**** Given data ****
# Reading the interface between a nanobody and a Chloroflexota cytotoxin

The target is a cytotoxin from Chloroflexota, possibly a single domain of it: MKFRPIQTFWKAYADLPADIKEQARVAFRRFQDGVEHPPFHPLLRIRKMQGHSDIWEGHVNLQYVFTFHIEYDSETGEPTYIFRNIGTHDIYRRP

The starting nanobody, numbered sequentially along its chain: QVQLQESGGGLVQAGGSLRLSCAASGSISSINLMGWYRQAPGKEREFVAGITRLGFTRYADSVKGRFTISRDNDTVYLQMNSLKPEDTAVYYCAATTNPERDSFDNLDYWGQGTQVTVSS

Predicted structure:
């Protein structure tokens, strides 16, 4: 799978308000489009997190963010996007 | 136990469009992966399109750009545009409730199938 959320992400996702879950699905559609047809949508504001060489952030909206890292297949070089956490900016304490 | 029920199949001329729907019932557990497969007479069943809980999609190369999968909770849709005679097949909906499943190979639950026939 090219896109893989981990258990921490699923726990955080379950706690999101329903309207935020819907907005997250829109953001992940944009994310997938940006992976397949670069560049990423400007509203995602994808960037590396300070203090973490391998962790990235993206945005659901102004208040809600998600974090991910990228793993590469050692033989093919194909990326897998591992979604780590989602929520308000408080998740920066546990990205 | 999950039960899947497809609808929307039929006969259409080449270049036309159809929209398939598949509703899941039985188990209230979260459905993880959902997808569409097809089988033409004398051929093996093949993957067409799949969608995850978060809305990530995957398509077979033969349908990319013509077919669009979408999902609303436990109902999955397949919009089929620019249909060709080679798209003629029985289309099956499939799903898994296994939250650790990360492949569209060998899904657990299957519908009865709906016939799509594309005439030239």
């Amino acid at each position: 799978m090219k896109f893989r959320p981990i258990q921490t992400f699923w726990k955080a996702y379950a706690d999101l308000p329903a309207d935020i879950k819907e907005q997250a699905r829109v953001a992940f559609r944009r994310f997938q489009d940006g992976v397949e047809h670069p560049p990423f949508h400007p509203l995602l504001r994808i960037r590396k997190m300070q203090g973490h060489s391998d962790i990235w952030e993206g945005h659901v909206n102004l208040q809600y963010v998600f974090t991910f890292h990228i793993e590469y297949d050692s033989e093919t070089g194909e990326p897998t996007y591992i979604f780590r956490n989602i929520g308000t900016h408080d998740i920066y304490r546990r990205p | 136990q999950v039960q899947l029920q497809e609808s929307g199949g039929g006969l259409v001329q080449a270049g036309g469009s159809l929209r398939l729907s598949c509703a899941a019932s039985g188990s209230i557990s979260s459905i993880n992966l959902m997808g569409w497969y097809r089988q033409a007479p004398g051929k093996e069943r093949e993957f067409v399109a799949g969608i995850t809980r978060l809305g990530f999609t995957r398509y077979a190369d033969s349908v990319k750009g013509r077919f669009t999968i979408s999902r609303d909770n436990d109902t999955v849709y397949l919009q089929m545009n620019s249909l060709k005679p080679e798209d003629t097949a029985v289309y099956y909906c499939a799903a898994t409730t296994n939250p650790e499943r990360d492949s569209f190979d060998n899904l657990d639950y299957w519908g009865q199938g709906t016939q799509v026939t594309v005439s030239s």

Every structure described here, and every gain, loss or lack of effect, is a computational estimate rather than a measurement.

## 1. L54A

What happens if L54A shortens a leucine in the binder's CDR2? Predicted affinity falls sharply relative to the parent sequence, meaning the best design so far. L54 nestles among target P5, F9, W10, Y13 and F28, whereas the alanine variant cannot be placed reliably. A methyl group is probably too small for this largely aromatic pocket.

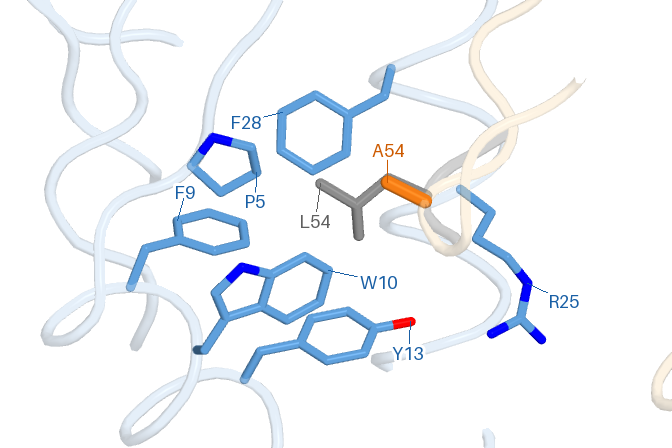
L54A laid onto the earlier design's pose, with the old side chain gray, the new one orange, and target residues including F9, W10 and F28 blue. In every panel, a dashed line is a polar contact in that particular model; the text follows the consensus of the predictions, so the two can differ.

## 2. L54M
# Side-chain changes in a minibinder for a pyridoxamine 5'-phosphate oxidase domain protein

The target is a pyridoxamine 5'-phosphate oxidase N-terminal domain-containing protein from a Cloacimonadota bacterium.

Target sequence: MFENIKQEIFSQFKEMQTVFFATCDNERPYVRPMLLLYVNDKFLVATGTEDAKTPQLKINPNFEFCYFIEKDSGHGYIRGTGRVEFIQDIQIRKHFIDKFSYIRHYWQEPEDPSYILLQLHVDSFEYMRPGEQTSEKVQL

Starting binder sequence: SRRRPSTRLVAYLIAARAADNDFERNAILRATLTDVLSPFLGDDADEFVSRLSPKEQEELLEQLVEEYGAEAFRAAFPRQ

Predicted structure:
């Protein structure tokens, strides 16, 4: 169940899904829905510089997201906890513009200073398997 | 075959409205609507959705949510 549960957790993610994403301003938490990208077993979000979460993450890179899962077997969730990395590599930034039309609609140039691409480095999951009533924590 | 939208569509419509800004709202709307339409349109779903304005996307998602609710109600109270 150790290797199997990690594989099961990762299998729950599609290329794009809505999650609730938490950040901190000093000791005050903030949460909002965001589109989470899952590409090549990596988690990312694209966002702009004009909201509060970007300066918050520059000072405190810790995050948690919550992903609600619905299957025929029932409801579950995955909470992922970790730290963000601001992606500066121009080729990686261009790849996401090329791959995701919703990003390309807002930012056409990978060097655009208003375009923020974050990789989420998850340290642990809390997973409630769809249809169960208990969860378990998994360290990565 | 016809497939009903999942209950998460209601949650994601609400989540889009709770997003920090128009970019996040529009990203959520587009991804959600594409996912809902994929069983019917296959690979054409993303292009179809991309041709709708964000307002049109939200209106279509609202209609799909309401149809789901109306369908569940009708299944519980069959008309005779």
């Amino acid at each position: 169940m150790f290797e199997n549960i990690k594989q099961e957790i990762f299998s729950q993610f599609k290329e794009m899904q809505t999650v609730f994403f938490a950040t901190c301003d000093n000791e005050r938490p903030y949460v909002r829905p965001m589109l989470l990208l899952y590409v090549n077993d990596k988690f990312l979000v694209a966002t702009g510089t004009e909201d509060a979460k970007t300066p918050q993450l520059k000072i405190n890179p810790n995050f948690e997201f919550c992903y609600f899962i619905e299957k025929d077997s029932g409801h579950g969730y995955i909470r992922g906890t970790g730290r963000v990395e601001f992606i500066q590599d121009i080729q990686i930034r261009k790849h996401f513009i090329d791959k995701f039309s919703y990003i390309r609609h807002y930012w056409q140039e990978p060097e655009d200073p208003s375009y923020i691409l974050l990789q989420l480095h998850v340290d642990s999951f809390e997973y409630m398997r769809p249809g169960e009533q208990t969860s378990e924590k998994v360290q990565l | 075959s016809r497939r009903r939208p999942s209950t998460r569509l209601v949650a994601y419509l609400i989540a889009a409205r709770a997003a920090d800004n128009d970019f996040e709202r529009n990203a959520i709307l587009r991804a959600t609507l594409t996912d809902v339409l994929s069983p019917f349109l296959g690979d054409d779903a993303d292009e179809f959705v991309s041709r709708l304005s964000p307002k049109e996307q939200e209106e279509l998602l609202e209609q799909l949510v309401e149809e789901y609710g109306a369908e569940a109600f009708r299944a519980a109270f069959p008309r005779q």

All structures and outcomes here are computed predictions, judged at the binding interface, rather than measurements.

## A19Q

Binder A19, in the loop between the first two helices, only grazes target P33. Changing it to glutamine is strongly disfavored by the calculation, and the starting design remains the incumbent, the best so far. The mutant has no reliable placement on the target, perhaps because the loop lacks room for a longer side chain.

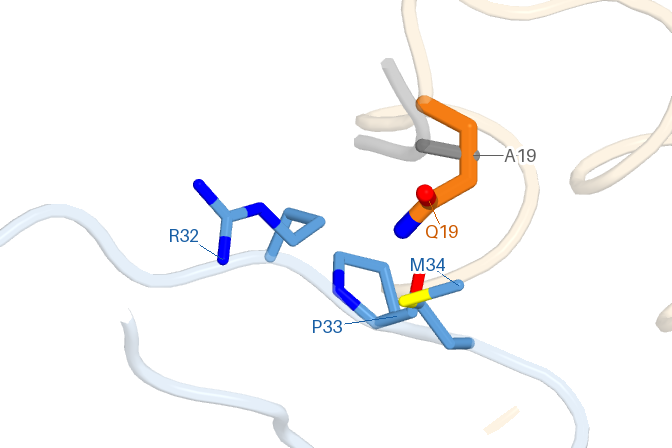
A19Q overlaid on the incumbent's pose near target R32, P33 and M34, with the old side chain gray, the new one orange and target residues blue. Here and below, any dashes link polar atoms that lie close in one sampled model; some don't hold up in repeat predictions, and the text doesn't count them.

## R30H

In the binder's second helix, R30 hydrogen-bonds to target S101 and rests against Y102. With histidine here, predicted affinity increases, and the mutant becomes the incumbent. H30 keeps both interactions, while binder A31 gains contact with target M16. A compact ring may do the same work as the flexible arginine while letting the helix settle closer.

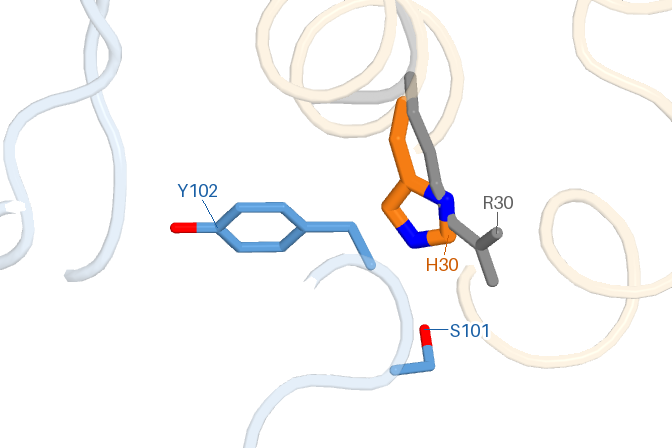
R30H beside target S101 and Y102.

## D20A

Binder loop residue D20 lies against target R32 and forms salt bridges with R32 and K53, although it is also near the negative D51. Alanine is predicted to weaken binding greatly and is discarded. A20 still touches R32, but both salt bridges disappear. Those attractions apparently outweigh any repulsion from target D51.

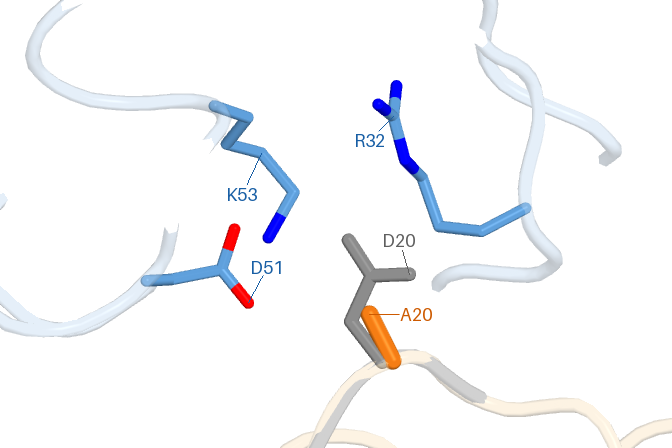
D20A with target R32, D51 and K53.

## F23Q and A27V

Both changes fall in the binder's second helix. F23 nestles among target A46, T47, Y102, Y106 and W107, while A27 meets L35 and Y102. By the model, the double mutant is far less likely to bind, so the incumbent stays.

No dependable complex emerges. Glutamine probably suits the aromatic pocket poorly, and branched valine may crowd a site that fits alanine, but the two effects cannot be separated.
****
### [Exercise instructions]
Provide only the count of lines in the data above that include the string "changes".

### [Result of this task]
2